Sucede, porém, que, à partida para a penúltima jornada, o futuro clube da fruta partilhava a liderança com o Sporting. Os duelos dessa jornada opunham os futuros fruteiros ao “amigo” Boavista e nós tínhamos uma difícil deslocação a Guimarães. As artimanhas levaram até a que, descaradamente, tivesse oferecido uma choruda quantia aos jogadores do Guimarães, caso derrotassem os nossos Leões, porém, as contas saíram-lhe furadas; Um auto-golo de um tal Manaca (sabem quem foi?) deu-nos a vitória por 1-0. Na jornada seguinte, obtivemos uma vitória robusta sobre a União de Leiria por 3-0 e festejamos o título.

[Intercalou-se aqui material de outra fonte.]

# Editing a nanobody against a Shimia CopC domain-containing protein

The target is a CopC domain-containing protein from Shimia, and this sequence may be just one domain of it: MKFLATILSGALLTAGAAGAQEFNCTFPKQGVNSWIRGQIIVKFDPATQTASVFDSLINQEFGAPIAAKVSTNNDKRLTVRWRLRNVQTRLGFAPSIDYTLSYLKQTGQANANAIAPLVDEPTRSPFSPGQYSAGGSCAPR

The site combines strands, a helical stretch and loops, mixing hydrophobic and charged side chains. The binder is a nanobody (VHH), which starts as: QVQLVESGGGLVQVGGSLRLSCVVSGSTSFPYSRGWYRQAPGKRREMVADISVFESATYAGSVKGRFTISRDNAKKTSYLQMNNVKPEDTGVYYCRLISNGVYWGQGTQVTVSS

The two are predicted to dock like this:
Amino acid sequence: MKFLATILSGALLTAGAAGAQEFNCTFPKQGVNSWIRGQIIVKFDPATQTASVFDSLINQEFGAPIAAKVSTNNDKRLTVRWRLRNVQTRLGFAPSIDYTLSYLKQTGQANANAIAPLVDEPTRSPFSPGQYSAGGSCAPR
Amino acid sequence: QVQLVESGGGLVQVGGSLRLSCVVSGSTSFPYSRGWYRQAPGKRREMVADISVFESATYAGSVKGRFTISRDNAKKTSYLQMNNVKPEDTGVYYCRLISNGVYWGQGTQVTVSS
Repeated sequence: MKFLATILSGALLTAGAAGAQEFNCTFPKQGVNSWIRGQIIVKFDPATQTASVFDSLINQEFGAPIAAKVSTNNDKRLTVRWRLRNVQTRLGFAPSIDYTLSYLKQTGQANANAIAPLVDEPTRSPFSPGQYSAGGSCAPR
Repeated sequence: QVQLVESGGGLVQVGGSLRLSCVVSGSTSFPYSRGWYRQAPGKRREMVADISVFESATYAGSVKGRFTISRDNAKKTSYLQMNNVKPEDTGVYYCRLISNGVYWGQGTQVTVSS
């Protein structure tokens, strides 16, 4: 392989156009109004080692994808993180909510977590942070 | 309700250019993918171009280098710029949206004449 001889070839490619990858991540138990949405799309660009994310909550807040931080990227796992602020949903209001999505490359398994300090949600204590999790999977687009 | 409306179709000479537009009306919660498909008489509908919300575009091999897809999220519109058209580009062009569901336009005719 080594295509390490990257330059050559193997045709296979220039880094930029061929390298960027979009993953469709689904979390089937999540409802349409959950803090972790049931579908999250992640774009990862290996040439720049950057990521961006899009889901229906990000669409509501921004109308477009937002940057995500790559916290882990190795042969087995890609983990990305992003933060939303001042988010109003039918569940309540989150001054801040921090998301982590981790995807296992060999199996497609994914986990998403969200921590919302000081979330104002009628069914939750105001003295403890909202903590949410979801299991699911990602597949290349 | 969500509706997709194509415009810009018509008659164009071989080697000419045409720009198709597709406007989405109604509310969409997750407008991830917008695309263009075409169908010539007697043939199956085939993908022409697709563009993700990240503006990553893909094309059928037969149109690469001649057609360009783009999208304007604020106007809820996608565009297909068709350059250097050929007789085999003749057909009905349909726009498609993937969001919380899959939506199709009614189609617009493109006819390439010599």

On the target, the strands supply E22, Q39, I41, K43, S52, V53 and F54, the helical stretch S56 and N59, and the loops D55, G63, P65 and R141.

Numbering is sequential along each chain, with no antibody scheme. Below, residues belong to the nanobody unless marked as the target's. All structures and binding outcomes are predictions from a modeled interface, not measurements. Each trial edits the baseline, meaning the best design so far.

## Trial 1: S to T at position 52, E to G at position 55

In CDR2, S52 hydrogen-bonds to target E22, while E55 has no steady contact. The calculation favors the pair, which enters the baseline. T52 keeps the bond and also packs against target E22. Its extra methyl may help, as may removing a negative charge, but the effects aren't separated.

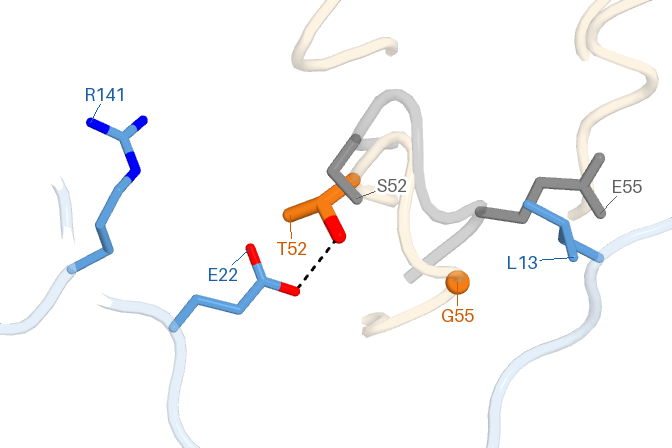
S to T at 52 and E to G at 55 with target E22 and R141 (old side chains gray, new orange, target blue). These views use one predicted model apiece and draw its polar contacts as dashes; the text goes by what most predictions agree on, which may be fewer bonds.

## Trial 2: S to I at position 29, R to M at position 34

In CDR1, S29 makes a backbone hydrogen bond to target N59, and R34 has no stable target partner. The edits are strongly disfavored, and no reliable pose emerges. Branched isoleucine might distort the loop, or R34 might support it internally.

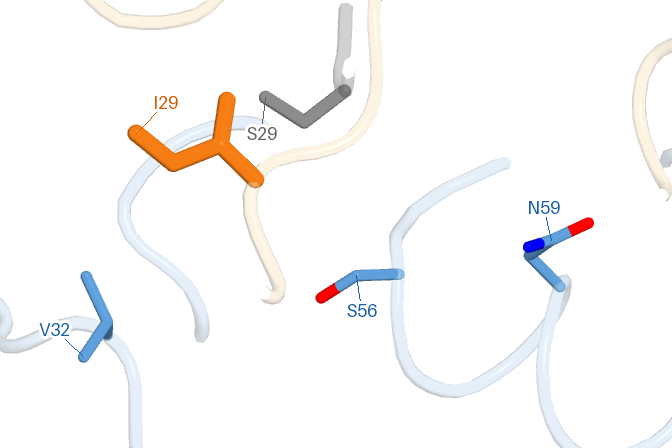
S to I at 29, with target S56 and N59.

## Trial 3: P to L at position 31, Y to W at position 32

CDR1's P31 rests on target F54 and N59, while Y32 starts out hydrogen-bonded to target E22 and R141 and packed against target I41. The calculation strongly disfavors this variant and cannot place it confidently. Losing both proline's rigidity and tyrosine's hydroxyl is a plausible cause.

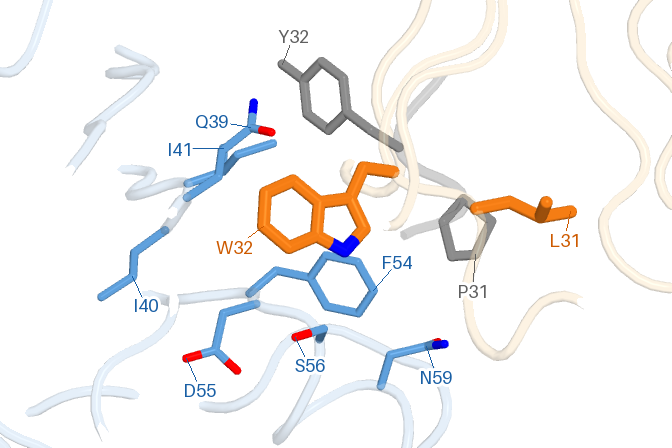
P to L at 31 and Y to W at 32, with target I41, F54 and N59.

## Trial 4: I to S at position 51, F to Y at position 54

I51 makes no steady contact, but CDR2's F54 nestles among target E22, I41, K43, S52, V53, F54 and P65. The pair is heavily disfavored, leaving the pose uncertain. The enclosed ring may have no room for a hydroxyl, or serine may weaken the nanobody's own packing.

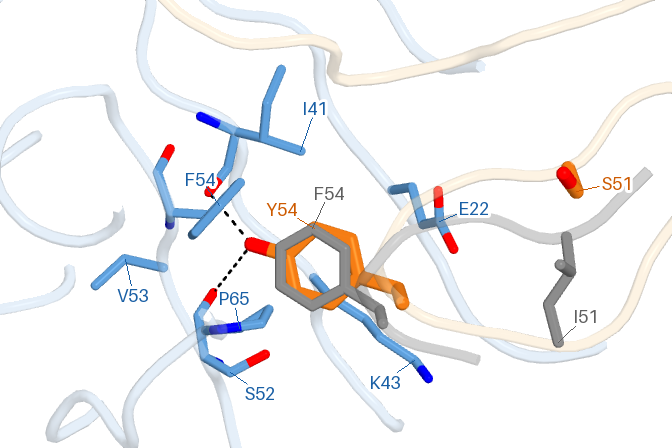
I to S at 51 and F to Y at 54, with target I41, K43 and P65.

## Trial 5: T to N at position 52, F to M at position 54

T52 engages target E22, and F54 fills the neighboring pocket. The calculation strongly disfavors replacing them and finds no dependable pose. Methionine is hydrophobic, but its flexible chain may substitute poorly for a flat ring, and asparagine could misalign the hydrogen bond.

Nessa noite, o meu pai não escondia a euforia; Outros Sportinguistas se juntaram no mesmo café e o impensável aconteceu; Numa manifestação, tão rápida quanto espontânea, organizou, logo ali, o funeral dos fruteiros. Um Sportinguista mobiliza mais um, outro mobiliza mais outro e, de repente, éramos largas dezenas (sim, éramos, porque eu, com 10 anos, também lá estava).

Improvisou-se um pequeno caixão, colocou-se uma bandeira dos fruteiros em cima, mas era preciso mais qualquer coisa; Foi, então, possível contactar com o cangalheiro cá da terra e, de repente, alguém aparece com uma grande urna branca (sim, das de verdade); Colocou-se a urna branca em cima de um camião verde, eu e mais três putos da minha idade carregamos o pequeno caixão improvisado e lá seguimos nós, pelas ruas da terra a velar o defunto. Nem sequer faltaram as carpideiras, ou melhor os carpideiros, que gritavam: Ai que dor… Ai que dor… Ai que dor. Tenho a ideia que o meu pai era o que “chorava” mais.
No fim da “peregrinação” pelas ruas da terra tivemos, ainda, direito a foguetes, lançados, claro está, por um adepto dos fruteiros.

Este episódio foi motivo de falatório durante dias e dias sem fim. Ainda se repetiu a façanha em 1981/82, mas já sem a mesma espontaneidade.
Enfim, tudo isto para dizer: Amo-te pai; Obrigado por tudo.